The ways in which this is an incompetent film is something I could talk about for hours, but it doesn’t hold a candle to the unfathomable stupidity of my #1 pick…
1) I’m Not Ashamed
…But you should be!
I remember seeing this trailer over and over again in the latter half of 2016 and early 2017. For a while, I assumed that it was delayed indefinitely due to its touchy subject matter. It should have been, but I’m glad it wasn’t.
I’m Not Ashamed is another entry in the golden age of Christian exploitation films, with one major twist: It’s about Rachel Joy Scott, the first victim of the Columbine massacre. If that sounds like potentially messy territory for a film, that’s because it REALLY is.
The film plays out like a rather bland coming-of-age drama, except that we know its lead will never literally come of age. Rachel is a normal teenage girl who has trouble fitting in, tries alcohol once, and loves to sulk while writing in her diary. Much of the voice-over comes from the real Rachel’s diary…and it’s not used to great effect.
You see, that diary may contain the basis for Rachel’s challenge, a non-profit started by her father that aims to quell bullying in schools, but it was still written by a 16-year-old girl. Her quotes are often oversimplifications of complex ideas, typical angsty entries about how nobody understands her, and completely meaningless statements about mercy. There’s nothing special about the diary, except that it inspired a grieving parent to start a rather successful non-profit. I really, really want to talk about how horrible those diary entries are, but they weren’t meant for us. Nobody carefully plans their diary in order to inspire other people after they’ve been martyred, but the movie seems to want us to believe that there were other forces at work, and that Rachel “had a feeling” that something bad was coming prior to the massacre. In fact, once it does happen, she doesn’t really seem surprised at all. The psychic implications of this are rather disrespectful to the painfully average teenager who was gunned down in cold blood through no fault of her own. It’s like an attempt to recreate the disgusting pack of lies that was “She Said Yes.”

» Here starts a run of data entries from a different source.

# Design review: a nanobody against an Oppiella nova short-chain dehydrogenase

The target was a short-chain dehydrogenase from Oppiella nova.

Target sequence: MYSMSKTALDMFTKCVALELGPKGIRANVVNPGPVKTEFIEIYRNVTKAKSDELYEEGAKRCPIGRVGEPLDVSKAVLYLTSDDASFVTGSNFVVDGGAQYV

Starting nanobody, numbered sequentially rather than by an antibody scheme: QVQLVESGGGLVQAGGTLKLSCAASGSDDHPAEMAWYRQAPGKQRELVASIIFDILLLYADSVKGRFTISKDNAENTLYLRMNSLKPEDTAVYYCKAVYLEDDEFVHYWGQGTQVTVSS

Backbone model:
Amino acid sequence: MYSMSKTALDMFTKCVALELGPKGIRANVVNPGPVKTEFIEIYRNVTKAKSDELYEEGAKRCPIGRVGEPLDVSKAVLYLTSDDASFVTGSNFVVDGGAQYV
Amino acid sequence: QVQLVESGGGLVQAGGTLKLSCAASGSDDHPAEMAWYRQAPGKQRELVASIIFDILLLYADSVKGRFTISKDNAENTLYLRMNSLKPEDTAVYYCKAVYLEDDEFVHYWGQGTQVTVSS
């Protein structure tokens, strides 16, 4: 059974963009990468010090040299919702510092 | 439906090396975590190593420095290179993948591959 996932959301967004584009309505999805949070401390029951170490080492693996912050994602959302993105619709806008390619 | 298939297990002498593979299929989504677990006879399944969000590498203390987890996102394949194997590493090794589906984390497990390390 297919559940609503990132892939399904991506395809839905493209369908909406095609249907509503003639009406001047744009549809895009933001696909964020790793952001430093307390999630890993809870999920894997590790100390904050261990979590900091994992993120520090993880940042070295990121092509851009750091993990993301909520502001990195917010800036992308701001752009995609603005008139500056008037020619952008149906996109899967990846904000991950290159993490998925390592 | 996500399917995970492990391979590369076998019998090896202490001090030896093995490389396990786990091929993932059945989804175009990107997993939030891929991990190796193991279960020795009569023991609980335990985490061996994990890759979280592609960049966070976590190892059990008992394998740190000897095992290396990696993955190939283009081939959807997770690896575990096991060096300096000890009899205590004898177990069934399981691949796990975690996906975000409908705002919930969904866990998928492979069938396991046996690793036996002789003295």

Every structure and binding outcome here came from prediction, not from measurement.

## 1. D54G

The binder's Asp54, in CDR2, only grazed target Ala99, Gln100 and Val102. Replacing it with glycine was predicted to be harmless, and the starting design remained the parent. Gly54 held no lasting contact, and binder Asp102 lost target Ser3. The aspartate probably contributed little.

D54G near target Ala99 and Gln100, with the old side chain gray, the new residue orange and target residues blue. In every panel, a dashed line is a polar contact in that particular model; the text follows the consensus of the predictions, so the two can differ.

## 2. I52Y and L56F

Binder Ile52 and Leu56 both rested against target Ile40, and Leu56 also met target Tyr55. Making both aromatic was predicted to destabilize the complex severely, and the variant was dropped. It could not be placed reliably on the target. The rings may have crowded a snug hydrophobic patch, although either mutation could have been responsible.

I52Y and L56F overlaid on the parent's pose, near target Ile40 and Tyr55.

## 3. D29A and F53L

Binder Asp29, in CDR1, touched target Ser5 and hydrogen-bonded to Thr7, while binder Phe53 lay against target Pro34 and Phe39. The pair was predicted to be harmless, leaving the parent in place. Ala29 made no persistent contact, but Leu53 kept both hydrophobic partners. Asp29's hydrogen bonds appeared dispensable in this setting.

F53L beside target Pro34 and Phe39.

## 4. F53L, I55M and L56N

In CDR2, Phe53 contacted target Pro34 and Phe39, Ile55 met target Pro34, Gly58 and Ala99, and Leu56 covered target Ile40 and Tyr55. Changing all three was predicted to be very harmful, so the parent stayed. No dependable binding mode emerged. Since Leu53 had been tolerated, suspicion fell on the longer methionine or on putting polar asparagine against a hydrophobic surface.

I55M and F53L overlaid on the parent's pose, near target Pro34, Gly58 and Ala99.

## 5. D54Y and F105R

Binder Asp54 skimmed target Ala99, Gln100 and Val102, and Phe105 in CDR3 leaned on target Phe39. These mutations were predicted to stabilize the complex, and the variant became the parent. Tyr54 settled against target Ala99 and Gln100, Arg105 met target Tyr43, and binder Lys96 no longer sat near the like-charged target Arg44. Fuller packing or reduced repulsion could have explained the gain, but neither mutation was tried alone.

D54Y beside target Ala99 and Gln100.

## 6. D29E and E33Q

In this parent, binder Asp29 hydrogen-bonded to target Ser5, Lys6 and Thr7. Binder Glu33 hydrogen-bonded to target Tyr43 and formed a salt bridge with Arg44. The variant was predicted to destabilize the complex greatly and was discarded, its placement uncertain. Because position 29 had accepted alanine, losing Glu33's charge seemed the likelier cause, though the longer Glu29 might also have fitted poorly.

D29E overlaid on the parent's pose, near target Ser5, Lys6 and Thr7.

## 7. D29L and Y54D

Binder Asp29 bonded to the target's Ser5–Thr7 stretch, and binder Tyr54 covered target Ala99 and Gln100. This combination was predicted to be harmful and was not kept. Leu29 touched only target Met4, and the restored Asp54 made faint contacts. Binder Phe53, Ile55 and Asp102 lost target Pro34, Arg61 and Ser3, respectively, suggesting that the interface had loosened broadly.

Perhaps the most misguided and disturbing part of I’m Not Ashamed is the Eric/Dylan subplot. At random points in the film, it cuts to Eric and Dylan doing something that’s supposed to be sinister. For example, there’s a shot (that comes out of NOWHERE) of Eric or Dylan reading Mein Kampf. We’re randomly shown the boys playing violent video games in the basement, when one turns to the other and casually says, “I wish Columbine was like this.” This film didn’t even need to be about Columbine. It does touch on Dylan and Rachel sharing the same theater class, but other than that and the final “shot,” there was no Columbine connection. Not only is the film manipulative in several ways, it’s almost an atrocity against the deified Rachel Joy Scott, who had the uncanny power to make jocks and special ed students get along, itself a simplification of ONE diary entry.
I’m Not Ashamed would be one of the most entertainingly awful films of the year, if it wasn’t the most tragically disrespectful.